→ **What is being asked**:
Return the records, each one exactly as written.

→ **Data under study**:
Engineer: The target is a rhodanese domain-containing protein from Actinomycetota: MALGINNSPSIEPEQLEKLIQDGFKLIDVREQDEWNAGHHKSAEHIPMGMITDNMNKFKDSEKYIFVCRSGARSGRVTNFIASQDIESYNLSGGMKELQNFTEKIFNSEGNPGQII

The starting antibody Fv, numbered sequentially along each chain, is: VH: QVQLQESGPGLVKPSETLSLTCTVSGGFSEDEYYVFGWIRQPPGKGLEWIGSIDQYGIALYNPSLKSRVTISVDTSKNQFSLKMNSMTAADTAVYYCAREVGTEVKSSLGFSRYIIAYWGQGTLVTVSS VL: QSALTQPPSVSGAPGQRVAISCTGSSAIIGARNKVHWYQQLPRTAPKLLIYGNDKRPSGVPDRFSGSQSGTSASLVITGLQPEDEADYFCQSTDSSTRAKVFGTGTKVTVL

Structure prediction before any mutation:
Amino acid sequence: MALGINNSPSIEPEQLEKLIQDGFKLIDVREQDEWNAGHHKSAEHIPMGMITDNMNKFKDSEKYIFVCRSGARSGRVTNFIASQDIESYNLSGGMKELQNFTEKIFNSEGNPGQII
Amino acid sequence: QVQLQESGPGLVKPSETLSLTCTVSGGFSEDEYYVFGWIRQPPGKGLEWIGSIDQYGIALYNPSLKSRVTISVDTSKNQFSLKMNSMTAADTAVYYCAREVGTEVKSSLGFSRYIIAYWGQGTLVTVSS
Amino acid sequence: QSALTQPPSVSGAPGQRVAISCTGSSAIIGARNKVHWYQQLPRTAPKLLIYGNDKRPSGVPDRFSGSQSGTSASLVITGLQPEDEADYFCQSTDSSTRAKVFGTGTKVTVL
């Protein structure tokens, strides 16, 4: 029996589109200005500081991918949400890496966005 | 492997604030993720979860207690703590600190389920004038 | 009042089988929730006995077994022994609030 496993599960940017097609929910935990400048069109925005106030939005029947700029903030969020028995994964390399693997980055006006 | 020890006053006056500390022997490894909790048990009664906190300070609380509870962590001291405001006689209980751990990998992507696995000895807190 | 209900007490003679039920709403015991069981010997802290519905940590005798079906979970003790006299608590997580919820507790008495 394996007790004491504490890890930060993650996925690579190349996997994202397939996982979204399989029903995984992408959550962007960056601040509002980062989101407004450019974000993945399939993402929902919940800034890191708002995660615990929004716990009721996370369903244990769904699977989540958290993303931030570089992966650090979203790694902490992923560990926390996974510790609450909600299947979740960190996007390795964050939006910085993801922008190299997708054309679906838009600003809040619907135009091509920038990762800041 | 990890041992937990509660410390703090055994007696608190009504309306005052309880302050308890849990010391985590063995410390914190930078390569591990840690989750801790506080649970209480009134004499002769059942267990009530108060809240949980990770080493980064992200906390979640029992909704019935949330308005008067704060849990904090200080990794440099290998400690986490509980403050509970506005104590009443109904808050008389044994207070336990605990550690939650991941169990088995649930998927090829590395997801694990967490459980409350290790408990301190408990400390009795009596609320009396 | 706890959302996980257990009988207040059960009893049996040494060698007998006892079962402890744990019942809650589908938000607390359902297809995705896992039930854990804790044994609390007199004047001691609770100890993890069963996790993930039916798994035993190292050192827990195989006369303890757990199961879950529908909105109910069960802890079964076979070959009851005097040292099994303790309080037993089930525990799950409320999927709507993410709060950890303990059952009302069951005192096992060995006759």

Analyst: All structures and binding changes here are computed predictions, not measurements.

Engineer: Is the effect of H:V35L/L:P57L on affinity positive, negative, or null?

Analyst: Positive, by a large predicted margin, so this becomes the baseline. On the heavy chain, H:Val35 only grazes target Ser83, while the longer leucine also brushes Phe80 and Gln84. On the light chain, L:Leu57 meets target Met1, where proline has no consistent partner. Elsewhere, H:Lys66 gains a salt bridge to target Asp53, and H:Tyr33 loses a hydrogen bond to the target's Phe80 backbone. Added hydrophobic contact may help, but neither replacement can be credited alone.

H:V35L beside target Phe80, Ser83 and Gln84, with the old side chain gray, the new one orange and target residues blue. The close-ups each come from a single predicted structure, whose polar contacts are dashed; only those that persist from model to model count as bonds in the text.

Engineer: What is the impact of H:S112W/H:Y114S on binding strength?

→ **Result**:
Engineer: The target is a rhodanese domain-containing protein from Actinomycetota: MALGINNSPSIEPEQLEKLIQDGFKLIDVREQDEWNAGHHKSAEHIPMGMITDNMNKFKDSEKYIFVCRSGARSGRVTNFIASQDIESYNLSGGMKELQNFTEKIFNSEGNPGQII

The starting antibody Fv, numbered sequentially along each chain, is: VH: QVQLQESGPGLVKPSETLSLTCTVSGGFSEDEYYVFGWIRQPPGKGLEWIGSIDQYGIALYNPSLKSRVTISVDTSKNQFSLKMNSMTAADTAVYYCAREVGTEVKSSLGFSRYIIAYWGQGTLVTVSS VL: QSALTQPPSVSGAPGQRVAISCTGSSAIIGARNKVHWYQQLPRTAPKLLIYGNDKRPSGVPDRFSGSQSGTSASLVITGLQPEDEADYFCQSTDSSTRAKVFGTGTKVTVL

Structure prediction before any mutation:
Amino acid sequence: MALGINNSPSIEPEQLEKLIQDGFKLIDVREQDEWNAGHHKSAEHIPMGMITDNMNKFKDSEKYIFVCRSGARSGRVTNFIASQDIESYNLSGGMKELQNFTEKIFNSEGNPGQII
Amino acid sequence: QVQLQESGPGLVKPSETLSLTCTVSGGFSEDEYYVFGWIRQPPGKGLEWIGSIDQYGIALYNPSLKSRVTISVDTSKNQFSLKMNSMTAADTAVYYCAREVGTEVKSSLGFSRYIIAYWGQGTLVTVSS
Amino acid sequence: QSALTQPPSVSGAPGQRVAISCTGSSAIIGARNKVHWYQQLPRTAPKLLIYGNDKRPSGVPDRFSGSQSGTSASLVITGLQPEDEADYFCQSTDSSTRAKVFGTGTKVTVL
């Protein structure tokens, strides 16, 4: 029996589109200005500081991918949400890496966005 | 492997604030993720979860207690703590600190389920004038 | 009042089988929730006995077994022994609030 496993599960940017097609929910935990400048069109925005106030939005029947700029903030969020028995994964390399693997980055006006 | 020890006053006056500390022997490894909790048990009664906190300070609380509870962590001291405001006689209980751990990998992507696995000895807190 | 209900007490003679039920709403015991069981010997802290519905940590005798079906979970003790006299608590997580919820507790008495 394996007790004491504490890890930060993650996925690579190349996997994202397939996982979204399989029903995984992408959550962007960056601040509002980062989101407004450019974000993945399939993402929902919940800034890191708002995660615990929004716990009721996370369903244990769904699977989540958290993303931030570089992966650090979203790694902490992923560990926390996974510790609450909600299947979740960190996007390795964050939006910085993801922008190299997708054309679906838009600003809040619907135009091509920038990762800041 | 990890041992937990509660410390703090055994007696608190009504309306005052309880302050308890849990010391985590063995410390914190930078390569591990840690989750801790506080649970209480009134004499002769059942267990009530108060809240949980990770080493980064992200906390979640029992909704019935949330308005008067704060849990904090200080990794440099290998400690986490509980403050509970506005104590009443109904808050008389044994207070336990605990550690939650991941169990088995649930998927090829590395997801694990967490459980409350290790408990301190408990400390009795009596609320009396 | 706890959302996980257990009988207040059960009893049996040494060698007998006892079962402890744990019942809650589908938000607390359902297809995705896992039930854990804790044994609390007199004047001691609770100890993890069963996790993930039916798994035993190292050192827990195989006369303890757990199961879950529908909105109910069960802890079964076979070959009851005097040292099994303790309080037993089930525990799950409320999927709507993410709060950890303990059952009302069951005192096992060995006759």

Analyst: All structures and binding changes here are computed predictions, not measurements.

Engineer: Is the effect of H:V35L/L:P57L on affinity positive, negative, or null?

Analyst: Positive, by a large predicted margin, so this becomes the baseline. On the heavy chain, H:Val35 only grazes target Ser83, while the longer leucine also brushes Phe80 and Gln84. On the light chain, L:Leu57 meets target Met1, where proline has no consistent partner. Elsewhere, H:Lys66 gains a salt bridge to target Asp53, and H:Tyr33 loses a hydrogen bond to the target's Phe80 backbone. Added hydrophobic contact may help, but neither replacement can be credited alone.

H:V35L beside target Phe80, Ser83 and Gln84, with the old side chain gray, the new one orange and target residues blue. The close-ups each come from a single predicted structure, whose polar contacts are dashed; only those that persist from model to model count as bonds in the text.

Engineer: What is the impact of H:S112W/H:Y114S on binding strength?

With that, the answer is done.